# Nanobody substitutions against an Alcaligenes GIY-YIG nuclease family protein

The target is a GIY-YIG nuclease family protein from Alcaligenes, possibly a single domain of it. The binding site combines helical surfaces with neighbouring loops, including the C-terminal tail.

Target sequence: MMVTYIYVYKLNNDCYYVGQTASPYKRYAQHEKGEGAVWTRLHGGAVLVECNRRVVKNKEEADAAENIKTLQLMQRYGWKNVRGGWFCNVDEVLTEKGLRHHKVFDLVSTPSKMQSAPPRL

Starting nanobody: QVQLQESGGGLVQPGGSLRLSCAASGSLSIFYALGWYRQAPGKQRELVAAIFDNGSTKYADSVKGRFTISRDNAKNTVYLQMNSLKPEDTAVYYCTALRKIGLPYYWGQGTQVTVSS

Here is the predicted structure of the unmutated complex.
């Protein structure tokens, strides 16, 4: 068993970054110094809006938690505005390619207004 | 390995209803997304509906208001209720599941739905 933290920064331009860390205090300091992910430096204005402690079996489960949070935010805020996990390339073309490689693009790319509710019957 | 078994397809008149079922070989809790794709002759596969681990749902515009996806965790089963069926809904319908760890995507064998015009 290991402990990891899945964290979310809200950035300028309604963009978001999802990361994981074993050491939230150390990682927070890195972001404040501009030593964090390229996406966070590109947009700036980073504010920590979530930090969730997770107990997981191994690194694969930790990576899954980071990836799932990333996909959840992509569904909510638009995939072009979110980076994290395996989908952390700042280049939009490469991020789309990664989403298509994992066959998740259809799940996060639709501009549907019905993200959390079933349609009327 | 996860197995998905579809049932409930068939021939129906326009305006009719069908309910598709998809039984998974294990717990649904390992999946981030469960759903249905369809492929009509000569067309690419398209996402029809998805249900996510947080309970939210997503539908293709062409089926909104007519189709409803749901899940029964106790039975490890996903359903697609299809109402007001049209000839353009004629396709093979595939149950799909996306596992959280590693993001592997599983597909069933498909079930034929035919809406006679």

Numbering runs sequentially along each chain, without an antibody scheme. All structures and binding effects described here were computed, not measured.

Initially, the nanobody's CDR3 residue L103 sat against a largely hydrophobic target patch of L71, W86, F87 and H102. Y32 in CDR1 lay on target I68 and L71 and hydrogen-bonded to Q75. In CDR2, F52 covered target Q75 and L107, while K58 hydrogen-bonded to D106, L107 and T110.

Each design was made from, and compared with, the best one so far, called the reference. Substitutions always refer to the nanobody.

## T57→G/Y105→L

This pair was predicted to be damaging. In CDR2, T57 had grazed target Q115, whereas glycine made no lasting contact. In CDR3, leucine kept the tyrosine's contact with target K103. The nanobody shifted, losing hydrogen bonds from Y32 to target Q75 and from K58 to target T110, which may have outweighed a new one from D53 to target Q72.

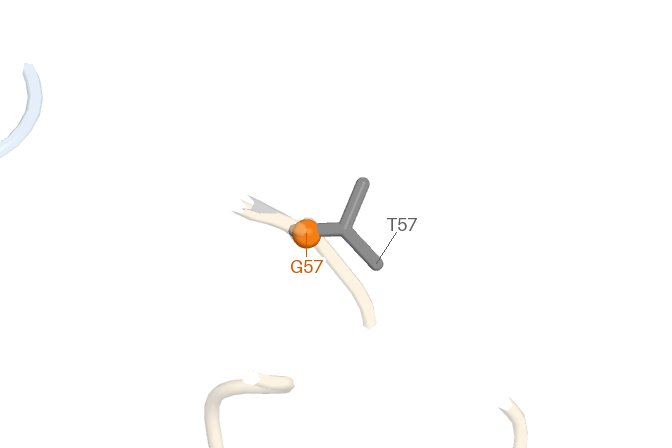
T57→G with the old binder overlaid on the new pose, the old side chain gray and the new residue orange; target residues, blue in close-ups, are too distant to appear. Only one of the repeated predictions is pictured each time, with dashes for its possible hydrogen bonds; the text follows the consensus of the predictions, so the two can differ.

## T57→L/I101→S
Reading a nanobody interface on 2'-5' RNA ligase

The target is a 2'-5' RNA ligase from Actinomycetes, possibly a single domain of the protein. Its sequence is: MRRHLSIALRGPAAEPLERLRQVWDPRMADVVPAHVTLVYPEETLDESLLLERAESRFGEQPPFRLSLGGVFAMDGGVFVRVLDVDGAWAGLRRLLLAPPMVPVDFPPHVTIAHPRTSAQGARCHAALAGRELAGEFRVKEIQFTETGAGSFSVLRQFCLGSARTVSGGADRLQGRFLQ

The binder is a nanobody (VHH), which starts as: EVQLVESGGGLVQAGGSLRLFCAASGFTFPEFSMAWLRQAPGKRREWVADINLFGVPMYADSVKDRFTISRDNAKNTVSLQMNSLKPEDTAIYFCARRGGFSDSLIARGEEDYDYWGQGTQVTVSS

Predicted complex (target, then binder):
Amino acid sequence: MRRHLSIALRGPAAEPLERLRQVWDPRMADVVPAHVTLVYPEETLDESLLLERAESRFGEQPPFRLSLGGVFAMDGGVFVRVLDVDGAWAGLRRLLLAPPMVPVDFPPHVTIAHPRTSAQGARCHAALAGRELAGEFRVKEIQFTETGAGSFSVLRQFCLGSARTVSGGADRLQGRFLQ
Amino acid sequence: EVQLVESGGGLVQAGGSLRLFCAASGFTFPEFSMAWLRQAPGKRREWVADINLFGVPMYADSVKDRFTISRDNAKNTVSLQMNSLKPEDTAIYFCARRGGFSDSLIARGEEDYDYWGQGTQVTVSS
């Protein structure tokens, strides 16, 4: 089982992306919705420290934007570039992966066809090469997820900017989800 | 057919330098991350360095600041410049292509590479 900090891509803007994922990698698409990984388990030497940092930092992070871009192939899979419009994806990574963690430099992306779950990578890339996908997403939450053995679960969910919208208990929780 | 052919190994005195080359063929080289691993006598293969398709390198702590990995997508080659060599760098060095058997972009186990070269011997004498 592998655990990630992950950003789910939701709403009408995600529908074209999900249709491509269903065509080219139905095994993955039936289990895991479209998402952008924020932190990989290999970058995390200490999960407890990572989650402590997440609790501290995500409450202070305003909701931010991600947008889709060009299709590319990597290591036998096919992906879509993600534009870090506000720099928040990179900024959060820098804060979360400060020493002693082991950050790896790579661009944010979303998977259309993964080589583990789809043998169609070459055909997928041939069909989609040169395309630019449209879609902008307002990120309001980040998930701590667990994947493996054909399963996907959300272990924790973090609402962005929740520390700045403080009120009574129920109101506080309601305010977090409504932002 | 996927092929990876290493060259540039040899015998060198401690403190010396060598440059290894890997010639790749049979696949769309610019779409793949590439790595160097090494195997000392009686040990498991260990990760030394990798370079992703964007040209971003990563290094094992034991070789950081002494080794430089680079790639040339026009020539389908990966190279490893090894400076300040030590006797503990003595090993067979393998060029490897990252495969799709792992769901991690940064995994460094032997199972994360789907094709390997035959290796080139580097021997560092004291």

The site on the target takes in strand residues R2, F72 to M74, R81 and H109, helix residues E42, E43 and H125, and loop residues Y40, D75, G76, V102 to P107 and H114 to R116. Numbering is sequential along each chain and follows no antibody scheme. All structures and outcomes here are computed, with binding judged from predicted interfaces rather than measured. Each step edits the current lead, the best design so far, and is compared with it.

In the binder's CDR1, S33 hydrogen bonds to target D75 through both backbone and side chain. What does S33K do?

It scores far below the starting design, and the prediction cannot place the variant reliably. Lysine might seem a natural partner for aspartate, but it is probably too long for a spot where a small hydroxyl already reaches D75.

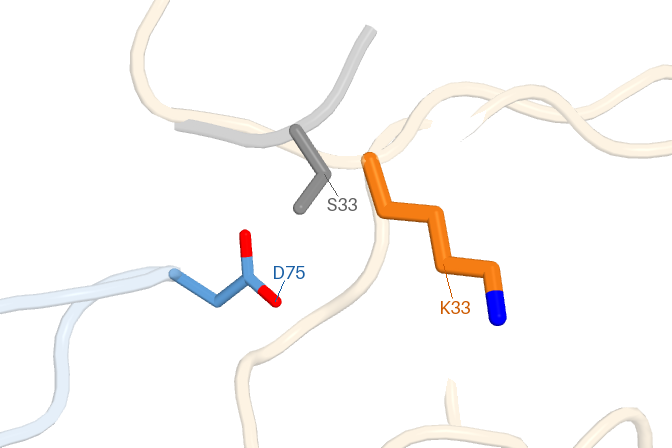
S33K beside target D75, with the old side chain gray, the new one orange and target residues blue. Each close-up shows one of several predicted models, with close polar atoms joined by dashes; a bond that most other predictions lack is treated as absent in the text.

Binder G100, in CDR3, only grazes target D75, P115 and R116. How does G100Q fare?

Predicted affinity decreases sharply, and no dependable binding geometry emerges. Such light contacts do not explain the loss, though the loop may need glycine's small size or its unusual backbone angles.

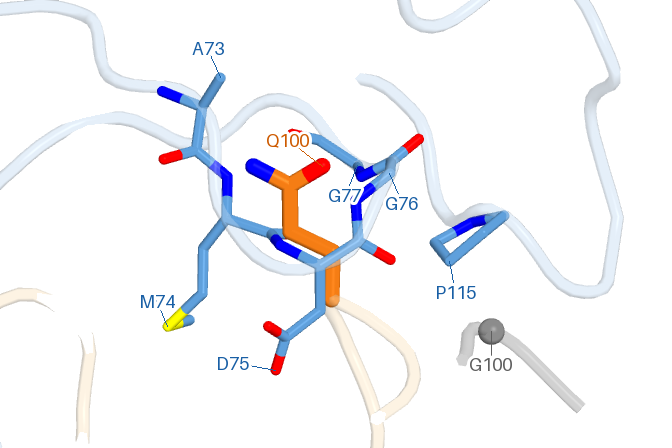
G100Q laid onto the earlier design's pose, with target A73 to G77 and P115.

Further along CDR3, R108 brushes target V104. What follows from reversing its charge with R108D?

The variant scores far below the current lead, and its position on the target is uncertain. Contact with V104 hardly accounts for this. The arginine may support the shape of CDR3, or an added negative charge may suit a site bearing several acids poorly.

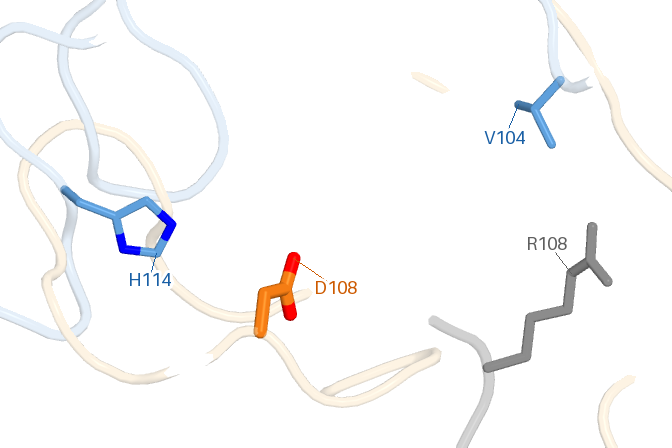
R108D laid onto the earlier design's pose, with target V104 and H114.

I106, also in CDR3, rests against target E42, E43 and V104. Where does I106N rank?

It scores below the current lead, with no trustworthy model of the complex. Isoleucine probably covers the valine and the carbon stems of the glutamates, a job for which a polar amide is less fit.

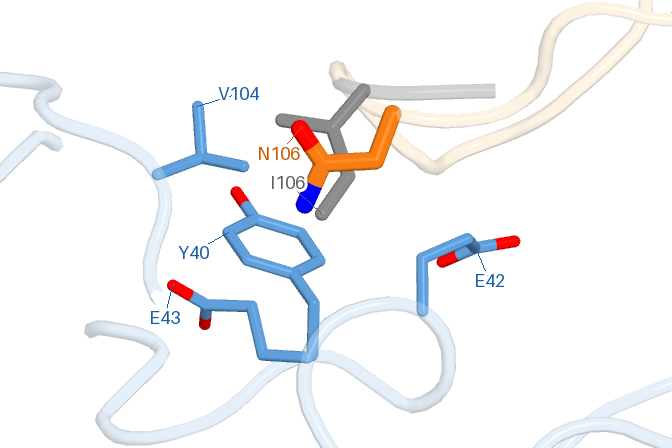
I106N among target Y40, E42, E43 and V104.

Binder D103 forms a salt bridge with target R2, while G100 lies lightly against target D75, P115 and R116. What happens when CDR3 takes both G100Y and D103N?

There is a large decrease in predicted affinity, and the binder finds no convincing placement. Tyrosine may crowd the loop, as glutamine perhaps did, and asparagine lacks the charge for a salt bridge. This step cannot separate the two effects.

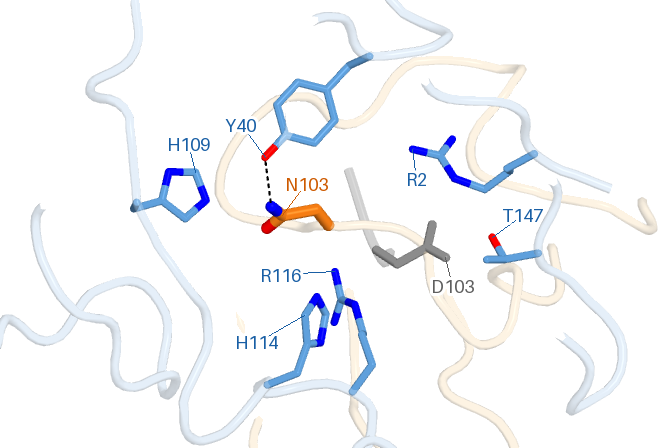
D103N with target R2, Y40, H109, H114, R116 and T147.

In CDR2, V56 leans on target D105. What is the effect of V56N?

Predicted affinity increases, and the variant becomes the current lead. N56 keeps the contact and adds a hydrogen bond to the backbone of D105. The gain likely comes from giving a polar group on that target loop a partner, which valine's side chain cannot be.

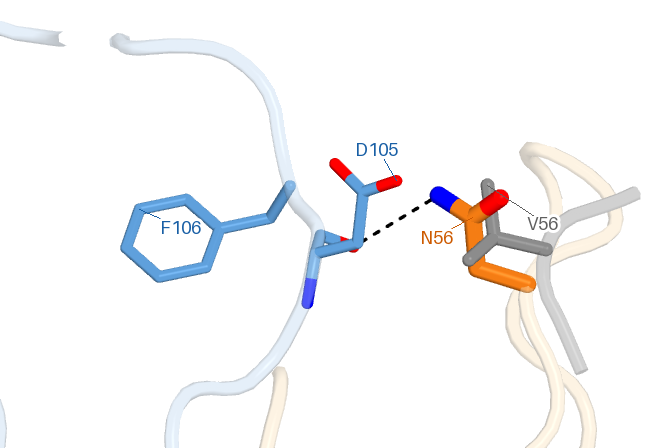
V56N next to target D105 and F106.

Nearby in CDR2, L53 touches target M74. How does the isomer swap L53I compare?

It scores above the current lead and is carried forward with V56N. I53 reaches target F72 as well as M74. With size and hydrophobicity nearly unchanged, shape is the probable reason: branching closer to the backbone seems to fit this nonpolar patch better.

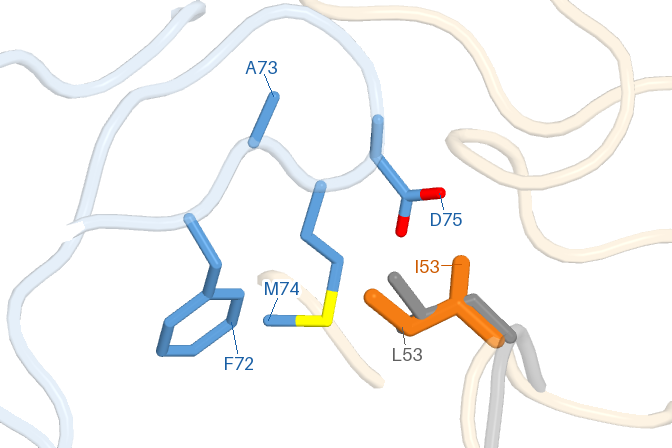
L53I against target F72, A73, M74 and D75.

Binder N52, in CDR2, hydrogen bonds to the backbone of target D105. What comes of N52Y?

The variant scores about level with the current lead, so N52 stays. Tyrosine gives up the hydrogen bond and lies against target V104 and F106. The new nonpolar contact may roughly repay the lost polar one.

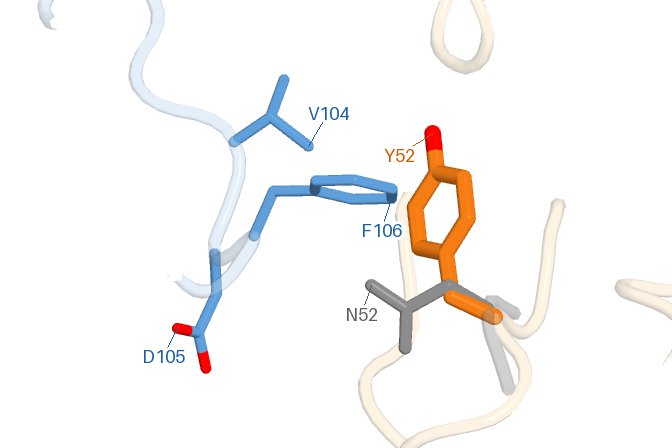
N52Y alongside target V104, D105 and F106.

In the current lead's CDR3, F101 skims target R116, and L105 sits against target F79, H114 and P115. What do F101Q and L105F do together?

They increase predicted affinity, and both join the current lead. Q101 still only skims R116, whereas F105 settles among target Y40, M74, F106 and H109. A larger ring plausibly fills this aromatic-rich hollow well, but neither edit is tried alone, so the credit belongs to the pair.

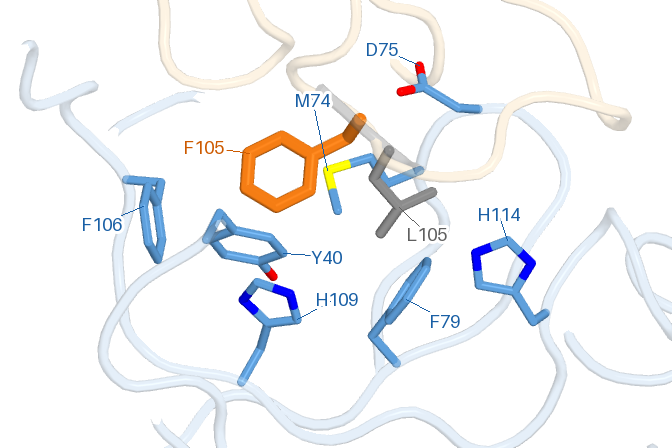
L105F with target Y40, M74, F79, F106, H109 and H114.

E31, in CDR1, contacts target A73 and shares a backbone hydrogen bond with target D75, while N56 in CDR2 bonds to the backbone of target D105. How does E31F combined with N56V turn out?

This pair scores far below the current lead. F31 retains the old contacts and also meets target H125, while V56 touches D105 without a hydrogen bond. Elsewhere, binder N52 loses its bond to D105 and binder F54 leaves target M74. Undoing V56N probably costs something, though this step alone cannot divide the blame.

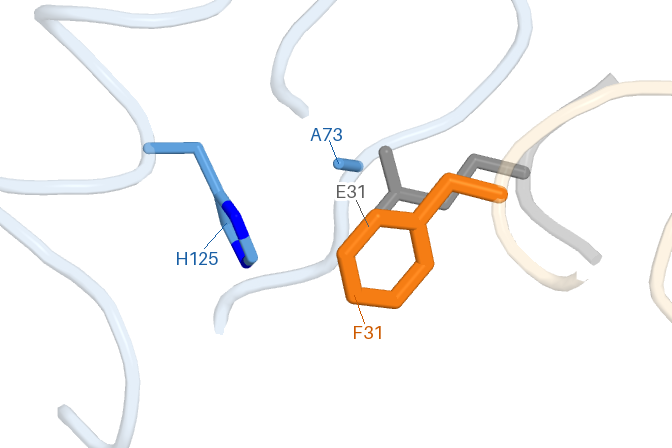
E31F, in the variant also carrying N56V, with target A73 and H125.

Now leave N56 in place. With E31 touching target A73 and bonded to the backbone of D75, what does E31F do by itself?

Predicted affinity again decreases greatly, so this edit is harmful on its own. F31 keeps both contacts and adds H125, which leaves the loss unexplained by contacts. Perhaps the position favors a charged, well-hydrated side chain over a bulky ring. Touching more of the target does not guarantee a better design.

┄┄┄┄┄┄┄┄┄┄┄┄┄┄┄┄┄┄┄┄

→ ASSIGNMENT:
Across the entries above, how many lines contain "Alcaligenes"? Provide only the count.

→ ANSWER SPACE:
2